Hey, Dr. John. How are you?
Partying. What are you up to?
I am sitting in my office wondering if you can help me
with something.
I'm not partying.
We can help each other. Let's do this.
Alright, so what's up?
Sounds good.
So I have the awesome privilege of running a
crisis pregnancy center in a rural town.
Oh, good for you.
Can I celebrate you?
Thank you.
Yeah, thank you.
It takes a lot of us, not just me.
I know, but you don't make enough money for what you're doing.
It says crisis pregnancy on your business card,
but you do way, way more than that.
And you do that way, way for more people
than just those scared, terrified, soon-to-be moms who show up at your front door.
Thank you.
Thank you.
Thank you.
It's an awesome privilege.
You're such a gift, man.
You're on the express.
I'm grateful for you.
Thank you.
All right.
So how can I help?
Thank you.
Okay.
So obviously, in your case as well, over the time that we have with individuals, we're not going to be able to make a difference in each of their lives because they each have a choice.
But I do want to focus on making a choice for some that are looking at, depending on the government, for a lifetime of assistance instead of just for a season.
Again, very rural area. a lot of Section 8 housing,
like the majority of the town is Section 8 housing, government assistance, free school lunches,
and it's generationally just accepted that that's how they have to live. And we have
financial classes in place beyond just our parenting and pregnancy classes, that we want to
incorporate some sort of different tactic or some sort of additional tactic that I can speak into
their lives that, hey, you are worth so much more than just living this one check from the government
every month and beyond. You are worth going to school if that is something that you want to seek out.

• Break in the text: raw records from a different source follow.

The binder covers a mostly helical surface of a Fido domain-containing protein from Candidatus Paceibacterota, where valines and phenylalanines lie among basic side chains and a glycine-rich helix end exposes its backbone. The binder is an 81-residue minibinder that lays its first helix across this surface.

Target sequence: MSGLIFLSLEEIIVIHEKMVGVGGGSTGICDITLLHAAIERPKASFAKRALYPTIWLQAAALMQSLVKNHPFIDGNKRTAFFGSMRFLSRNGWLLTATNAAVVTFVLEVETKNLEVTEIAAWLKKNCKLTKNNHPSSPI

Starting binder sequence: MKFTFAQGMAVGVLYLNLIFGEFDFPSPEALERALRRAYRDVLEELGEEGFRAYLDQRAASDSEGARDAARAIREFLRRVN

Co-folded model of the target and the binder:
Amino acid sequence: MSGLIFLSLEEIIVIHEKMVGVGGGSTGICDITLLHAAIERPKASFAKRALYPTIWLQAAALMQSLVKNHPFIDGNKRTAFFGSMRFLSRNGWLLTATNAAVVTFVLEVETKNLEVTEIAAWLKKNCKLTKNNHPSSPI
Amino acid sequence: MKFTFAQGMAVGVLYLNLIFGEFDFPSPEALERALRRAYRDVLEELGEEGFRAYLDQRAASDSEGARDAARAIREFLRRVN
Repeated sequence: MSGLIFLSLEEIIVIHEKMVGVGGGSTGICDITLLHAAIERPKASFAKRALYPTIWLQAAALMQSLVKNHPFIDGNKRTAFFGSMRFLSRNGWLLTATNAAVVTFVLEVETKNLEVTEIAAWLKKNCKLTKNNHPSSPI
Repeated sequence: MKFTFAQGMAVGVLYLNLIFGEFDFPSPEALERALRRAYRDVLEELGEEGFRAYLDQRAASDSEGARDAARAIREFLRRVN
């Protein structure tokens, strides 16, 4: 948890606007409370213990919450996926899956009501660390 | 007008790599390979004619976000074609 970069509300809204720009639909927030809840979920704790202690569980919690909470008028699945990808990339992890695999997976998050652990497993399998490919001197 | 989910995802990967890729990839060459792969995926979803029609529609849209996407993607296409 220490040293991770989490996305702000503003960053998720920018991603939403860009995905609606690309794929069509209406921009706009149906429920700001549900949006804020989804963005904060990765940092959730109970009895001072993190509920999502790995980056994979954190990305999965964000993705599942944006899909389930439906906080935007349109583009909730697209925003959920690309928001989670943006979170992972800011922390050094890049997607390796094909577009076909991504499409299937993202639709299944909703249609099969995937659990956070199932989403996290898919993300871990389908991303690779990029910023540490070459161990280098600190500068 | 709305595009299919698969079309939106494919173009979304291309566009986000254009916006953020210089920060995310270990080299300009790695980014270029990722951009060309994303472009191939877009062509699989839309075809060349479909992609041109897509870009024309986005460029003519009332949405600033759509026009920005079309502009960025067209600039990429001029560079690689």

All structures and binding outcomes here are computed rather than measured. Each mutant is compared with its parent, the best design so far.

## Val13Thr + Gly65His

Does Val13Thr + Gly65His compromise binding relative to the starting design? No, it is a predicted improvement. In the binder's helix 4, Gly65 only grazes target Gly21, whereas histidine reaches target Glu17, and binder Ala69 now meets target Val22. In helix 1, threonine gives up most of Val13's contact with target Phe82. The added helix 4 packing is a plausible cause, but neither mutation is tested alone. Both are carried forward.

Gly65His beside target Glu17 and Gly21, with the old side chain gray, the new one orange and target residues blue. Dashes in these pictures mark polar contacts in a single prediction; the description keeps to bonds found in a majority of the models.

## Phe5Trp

How can I get them to listen to me when generationally it's been accepted?
It's even encouraged, Dr. John, in our area to have children to continue this cycle.

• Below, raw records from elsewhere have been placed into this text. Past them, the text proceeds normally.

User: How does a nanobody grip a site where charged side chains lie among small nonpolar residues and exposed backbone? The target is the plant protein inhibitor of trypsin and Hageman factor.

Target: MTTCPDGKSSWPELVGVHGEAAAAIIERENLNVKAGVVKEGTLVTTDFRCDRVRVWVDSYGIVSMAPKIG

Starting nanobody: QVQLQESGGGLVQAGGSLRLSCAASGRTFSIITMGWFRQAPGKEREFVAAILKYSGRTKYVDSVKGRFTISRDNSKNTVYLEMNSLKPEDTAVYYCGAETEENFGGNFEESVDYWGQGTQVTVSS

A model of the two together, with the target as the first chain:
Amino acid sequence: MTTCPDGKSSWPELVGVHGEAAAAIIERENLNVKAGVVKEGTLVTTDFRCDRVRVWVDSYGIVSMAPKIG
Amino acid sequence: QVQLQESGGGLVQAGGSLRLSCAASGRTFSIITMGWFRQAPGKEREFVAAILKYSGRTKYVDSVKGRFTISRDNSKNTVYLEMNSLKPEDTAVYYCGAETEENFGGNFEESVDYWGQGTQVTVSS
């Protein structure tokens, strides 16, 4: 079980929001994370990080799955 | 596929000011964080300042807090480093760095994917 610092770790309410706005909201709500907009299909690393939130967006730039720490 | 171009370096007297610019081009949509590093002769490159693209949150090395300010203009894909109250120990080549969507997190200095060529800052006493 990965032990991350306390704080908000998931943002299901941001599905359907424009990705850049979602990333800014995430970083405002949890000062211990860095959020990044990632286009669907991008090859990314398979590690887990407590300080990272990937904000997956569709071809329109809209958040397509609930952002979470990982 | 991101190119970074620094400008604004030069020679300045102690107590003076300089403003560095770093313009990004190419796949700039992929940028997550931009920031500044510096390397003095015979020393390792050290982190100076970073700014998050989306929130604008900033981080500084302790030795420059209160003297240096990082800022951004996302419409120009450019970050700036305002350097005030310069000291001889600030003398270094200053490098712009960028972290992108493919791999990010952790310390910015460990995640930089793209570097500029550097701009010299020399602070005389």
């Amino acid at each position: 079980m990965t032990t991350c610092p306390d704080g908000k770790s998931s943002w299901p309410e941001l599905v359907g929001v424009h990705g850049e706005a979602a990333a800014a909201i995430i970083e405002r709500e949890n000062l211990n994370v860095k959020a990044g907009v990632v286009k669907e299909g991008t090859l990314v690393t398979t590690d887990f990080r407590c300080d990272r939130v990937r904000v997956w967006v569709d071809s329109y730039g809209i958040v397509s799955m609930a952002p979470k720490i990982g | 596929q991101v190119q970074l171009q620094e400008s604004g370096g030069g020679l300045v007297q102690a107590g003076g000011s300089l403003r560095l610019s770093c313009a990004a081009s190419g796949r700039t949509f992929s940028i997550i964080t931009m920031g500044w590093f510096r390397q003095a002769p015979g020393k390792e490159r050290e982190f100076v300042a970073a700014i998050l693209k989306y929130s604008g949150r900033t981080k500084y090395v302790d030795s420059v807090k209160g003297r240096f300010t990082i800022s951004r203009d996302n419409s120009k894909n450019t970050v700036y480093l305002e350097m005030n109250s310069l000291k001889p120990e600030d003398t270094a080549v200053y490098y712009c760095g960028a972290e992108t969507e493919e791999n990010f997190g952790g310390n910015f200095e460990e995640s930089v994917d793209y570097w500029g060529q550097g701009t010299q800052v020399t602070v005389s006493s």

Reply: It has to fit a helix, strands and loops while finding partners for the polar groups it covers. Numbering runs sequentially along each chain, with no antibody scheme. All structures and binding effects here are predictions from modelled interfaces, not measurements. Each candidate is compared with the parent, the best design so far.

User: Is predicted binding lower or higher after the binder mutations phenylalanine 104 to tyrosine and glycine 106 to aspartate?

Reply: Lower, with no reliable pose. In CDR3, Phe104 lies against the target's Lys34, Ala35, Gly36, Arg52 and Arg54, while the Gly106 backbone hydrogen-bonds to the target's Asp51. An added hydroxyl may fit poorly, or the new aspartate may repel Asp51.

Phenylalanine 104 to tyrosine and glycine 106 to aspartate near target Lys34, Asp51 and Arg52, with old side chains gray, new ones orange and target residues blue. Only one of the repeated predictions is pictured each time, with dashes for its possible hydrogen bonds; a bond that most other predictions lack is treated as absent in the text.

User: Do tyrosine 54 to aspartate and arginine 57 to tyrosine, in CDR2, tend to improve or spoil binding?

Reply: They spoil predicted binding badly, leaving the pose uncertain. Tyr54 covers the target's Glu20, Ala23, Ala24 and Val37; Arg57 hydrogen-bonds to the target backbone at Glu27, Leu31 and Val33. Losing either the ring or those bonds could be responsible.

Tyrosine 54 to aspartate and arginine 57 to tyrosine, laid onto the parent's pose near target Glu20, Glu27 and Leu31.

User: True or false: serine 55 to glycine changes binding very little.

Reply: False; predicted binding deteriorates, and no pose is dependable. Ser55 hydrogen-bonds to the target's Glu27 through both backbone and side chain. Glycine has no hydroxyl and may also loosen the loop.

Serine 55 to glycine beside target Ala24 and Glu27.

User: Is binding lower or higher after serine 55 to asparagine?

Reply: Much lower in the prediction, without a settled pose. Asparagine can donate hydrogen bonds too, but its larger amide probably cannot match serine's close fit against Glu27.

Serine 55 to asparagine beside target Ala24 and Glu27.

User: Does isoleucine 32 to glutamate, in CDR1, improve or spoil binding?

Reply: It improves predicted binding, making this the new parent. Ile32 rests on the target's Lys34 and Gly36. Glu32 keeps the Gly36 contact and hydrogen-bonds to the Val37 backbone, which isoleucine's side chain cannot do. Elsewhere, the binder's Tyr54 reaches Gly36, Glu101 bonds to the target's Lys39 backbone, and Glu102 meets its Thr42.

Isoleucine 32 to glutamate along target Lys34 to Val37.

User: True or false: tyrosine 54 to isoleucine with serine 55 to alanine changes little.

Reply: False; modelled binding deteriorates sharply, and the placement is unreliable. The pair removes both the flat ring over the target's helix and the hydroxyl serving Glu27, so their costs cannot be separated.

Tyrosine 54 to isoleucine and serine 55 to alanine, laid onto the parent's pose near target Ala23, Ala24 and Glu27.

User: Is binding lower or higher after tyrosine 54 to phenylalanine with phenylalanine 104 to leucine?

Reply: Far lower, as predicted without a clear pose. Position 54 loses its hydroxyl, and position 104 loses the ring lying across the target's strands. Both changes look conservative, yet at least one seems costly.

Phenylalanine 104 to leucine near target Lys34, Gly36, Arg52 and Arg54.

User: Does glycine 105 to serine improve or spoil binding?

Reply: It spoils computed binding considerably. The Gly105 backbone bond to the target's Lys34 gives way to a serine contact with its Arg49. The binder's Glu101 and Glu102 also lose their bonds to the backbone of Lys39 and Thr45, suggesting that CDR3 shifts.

And again, I'm not going to reach everybody, and that's okay.
But for the one that will listen, what's a tactic that I can incorporate that I may not be thinking of now? Man, that's such a great, great, great question.
And you know this, so I'm saying this for the audience. You're talking about asking somebody
who's watched their grandparents and their parents and their friend's grandparents and
their friend' parents
jump in a stream that's just going to carry them on. And what we're asking them to do,
what you're asking them to do is, I want you to walk into the ocean and swim against that tide.

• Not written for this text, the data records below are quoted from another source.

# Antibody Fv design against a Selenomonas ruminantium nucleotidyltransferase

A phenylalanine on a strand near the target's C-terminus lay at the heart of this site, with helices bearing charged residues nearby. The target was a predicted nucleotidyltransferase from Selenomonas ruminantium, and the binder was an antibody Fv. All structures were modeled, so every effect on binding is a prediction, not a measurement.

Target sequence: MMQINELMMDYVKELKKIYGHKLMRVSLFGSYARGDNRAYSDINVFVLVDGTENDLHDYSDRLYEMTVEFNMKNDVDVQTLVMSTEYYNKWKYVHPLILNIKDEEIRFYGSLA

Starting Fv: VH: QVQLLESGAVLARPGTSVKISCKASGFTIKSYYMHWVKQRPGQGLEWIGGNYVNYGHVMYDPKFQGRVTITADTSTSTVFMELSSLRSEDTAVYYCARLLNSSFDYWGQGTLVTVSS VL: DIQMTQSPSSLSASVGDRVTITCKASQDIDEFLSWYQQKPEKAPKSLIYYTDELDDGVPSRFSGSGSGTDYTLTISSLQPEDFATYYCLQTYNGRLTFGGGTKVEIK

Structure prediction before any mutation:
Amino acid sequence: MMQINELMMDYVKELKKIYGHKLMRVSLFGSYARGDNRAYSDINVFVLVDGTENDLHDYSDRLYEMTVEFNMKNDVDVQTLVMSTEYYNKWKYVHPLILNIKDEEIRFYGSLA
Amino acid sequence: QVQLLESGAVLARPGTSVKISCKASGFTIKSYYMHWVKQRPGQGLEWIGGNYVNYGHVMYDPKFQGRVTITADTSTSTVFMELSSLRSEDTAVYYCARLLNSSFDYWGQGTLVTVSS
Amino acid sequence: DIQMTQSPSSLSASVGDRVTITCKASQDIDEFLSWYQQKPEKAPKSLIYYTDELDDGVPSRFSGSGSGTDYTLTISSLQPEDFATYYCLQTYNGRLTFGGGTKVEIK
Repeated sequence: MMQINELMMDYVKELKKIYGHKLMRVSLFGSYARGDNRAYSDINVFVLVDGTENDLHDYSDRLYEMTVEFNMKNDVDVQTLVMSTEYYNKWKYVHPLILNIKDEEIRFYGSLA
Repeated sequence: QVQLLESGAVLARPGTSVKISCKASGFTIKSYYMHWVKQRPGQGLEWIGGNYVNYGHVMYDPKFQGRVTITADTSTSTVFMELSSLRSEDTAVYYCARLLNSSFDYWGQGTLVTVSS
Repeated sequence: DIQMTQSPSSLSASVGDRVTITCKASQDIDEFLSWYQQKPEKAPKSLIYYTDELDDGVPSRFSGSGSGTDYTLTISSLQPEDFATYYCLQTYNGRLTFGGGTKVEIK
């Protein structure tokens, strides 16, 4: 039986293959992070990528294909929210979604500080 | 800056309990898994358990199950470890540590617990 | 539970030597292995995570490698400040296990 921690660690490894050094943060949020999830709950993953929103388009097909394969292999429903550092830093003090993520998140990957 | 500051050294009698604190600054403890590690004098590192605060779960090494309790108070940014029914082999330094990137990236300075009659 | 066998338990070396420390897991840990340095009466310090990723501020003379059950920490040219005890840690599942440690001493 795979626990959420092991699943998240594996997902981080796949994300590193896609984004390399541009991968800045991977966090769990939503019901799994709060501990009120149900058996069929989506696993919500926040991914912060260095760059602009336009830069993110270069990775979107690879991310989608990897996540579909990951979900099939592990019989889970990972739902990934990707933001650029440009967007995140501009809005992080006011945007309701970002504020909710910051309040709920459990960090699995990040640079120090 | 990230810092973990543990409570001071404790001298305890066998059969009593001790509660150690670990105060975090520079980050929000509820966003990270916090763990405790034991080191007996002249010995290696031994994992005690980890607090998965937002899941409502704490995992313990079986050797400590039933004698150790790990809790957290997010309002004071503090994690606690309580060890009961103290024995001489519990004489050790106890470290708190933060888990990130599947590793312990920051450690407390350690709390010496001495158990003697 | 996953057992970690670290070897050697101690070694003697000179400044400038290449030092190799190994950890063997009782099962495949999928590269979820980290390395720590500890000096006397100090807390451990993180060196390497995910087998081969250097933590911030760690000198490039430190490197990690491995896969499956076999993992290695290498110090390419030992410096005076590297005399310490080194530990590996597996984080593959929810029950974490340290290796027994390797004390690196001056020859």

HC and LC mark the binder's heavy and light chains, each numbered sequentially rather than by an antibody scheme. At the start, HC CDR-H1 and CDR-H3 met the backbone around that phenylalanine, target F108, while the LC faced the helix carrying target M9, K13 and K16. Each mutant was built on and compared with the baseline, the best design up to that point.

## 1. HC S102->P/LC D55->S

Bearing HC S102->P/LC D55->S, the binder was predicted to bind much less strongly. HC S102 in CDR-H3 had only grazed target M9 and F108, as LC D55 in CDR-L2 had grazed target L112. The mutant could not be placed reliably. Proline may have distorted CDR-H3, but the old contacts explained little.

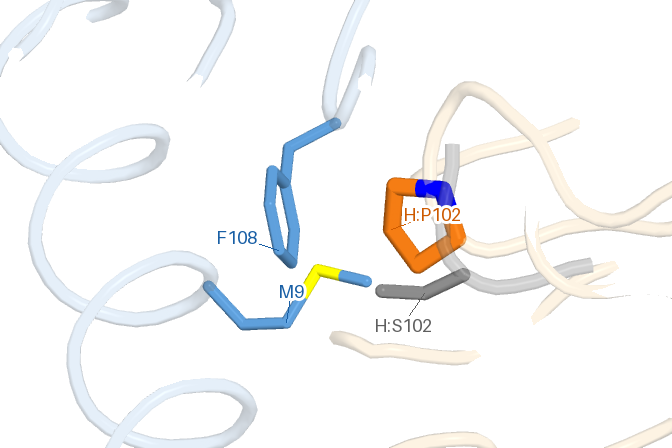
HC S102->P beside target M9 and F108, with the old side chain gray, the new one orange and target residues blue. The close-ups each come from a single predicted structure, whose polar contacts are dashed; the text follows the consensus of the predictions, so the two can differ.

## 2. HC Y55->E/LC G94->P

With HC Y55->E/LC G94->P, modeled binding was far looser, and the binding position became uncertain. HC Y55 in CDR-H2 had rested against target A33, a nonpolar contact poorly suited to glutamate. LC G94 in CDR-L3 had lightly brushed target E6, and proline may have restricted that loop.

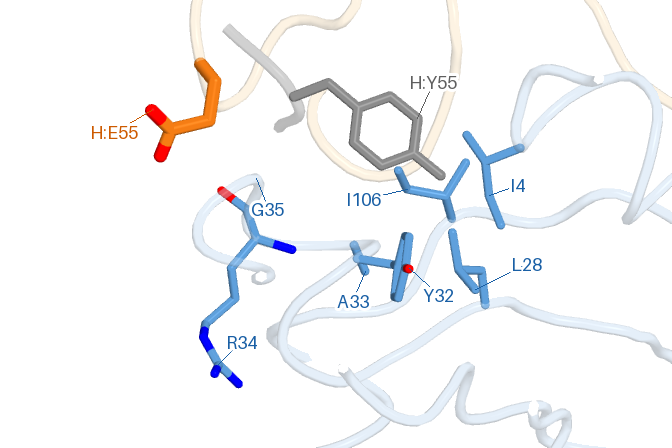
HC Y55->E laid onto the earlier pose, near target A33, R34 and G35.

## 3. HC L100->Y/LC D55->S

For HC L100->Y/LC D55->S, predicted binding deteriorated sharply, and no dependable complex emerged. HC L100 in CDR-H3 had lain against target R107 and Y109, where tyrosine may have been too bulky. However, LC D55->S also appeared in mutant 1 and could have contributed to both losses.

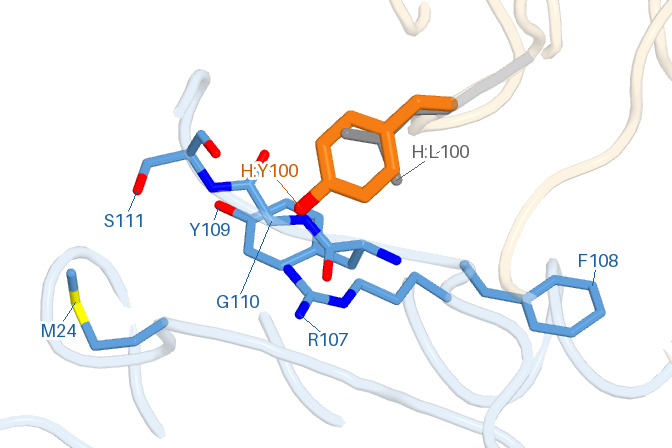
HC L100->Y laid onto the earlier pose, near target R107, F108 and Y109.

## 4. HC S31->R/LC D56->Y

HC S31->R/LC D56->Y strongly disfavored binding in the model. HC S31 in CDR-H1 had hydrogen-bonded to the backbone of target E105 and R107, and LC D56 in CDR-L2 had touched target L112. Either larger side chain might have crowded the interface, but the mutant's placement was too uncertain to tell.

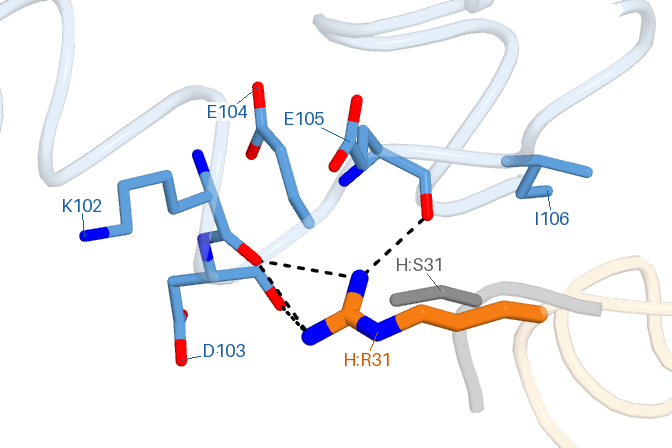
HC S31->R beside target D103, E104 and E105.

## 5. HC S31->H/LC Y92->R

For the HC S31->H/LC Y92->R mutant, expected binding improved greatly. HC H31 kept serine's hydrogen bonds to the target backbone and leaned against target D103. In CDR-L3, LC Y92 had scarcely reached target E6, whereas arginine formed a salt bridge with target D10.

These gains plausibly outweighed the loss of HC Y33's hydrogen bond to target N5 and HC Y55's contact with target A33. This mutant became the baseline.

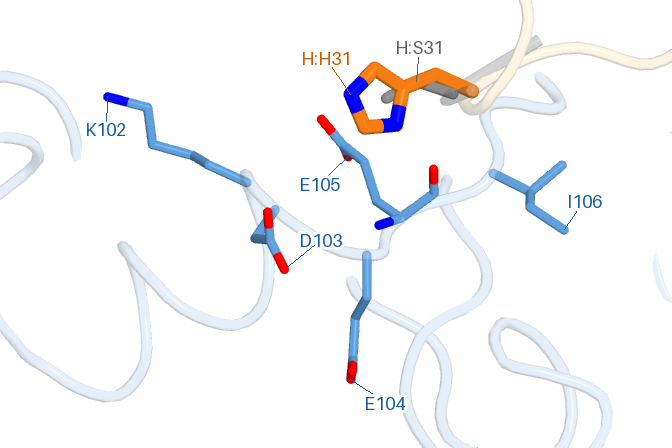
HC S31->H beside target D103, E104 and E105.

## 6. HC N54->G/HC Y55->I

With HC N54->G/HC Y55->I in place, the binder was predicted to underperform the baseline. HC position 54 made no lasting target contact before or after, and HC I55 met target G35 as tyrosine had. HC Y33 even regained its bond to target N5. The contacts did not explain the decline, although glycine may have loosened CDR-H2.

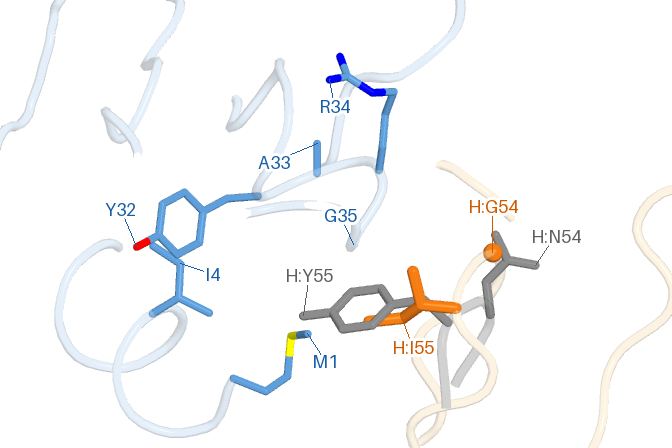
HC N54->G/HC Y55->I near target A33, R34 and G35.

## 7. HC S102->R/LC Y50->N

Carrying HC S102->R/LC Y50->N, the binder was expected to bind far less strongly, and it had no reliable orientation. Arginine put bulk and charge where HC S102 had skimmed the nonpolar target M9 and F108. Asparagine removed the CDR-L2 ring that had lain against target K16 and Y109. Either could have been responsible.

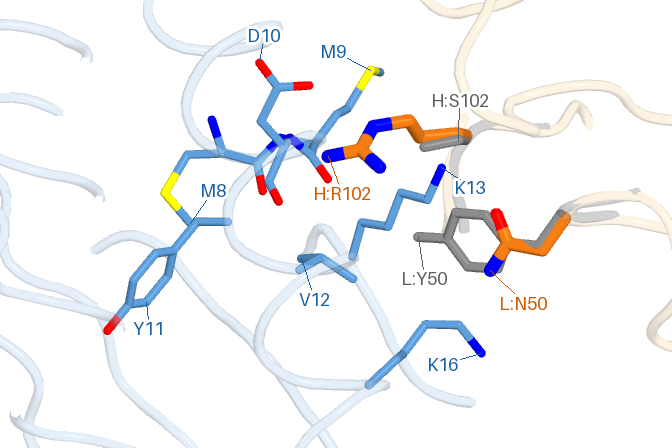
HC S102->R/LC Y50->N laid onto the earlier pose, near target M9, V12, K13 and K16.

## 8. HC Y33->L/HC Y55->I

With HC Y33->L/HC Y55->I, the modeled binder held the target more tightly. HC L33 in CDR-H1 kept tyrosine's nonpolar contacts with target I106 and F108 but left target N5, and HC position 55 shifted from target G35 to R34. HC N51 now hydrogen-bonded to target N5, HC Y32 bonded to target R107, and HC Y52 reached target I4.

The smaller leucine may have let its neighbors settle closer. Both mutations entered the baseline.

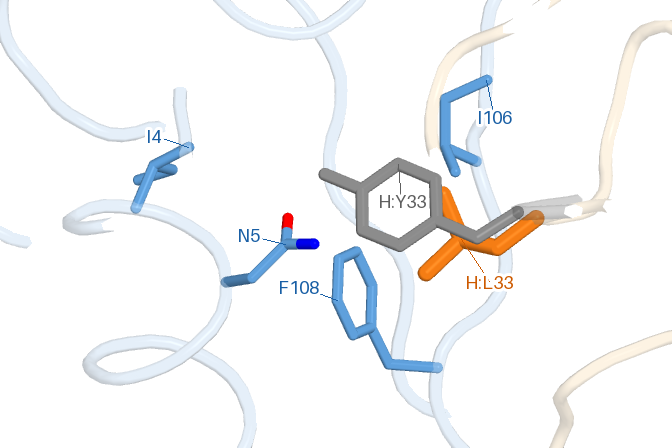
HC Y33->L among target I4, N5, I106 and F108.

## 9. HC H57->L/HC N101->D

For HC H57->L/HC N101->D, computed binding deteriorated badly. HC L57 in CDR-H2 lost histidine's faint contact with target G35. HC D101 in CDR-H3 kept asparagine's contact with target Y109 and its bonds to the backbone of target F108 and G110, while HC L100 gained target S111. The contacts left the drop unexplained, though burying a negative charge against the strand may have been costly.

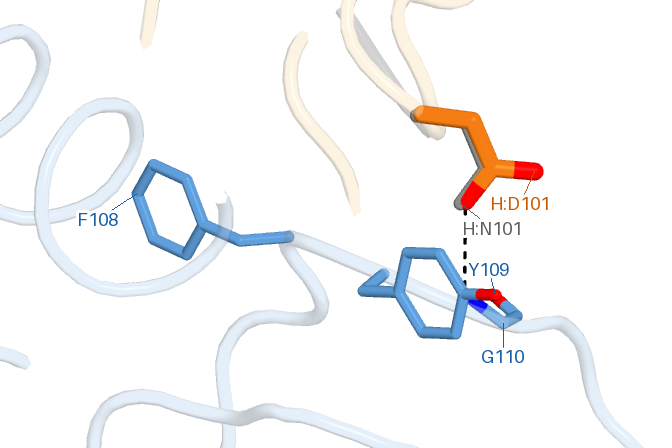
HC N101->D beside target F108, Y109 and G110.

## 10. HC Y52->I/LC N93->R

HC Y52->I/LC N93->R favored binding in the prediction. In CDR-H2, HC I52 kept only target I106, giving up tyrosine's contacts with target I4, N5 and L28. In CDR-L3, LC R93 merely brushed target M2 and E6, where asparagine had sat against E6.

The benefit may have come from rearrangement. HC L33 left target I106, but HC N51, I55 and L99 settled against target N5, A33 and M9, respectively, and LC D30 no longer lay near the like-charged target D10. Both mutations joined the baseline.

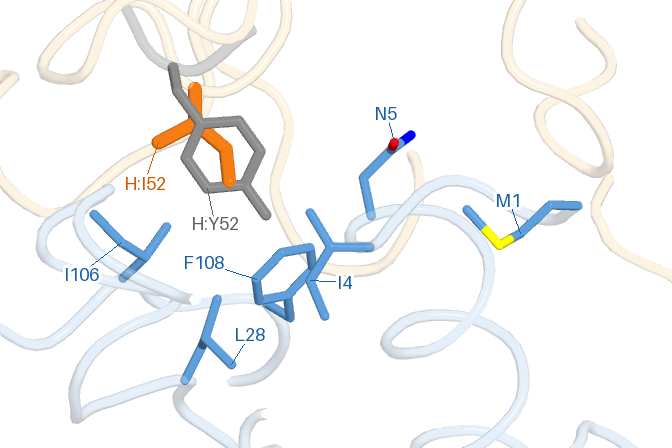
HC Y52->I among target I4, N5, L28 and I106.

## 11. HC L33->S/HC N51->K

And I want you to swim all the way out because you have no idea what's out there,
farther than you can see. Absolutely.
So what we're asking them to do is something virtually impossible,
and here's why.
They have no picture of what this looks like.
It's all unicorns and rainbows and cotton candy
because they've never seen it.
They've never experienced it.
They don't know what it is.
So it's like I just think about like when I was a high school teacher and you'd listen to kids talking about like making out with, with, you know, somebody who had never made out them trying to explain it to each other was, was always hilarious.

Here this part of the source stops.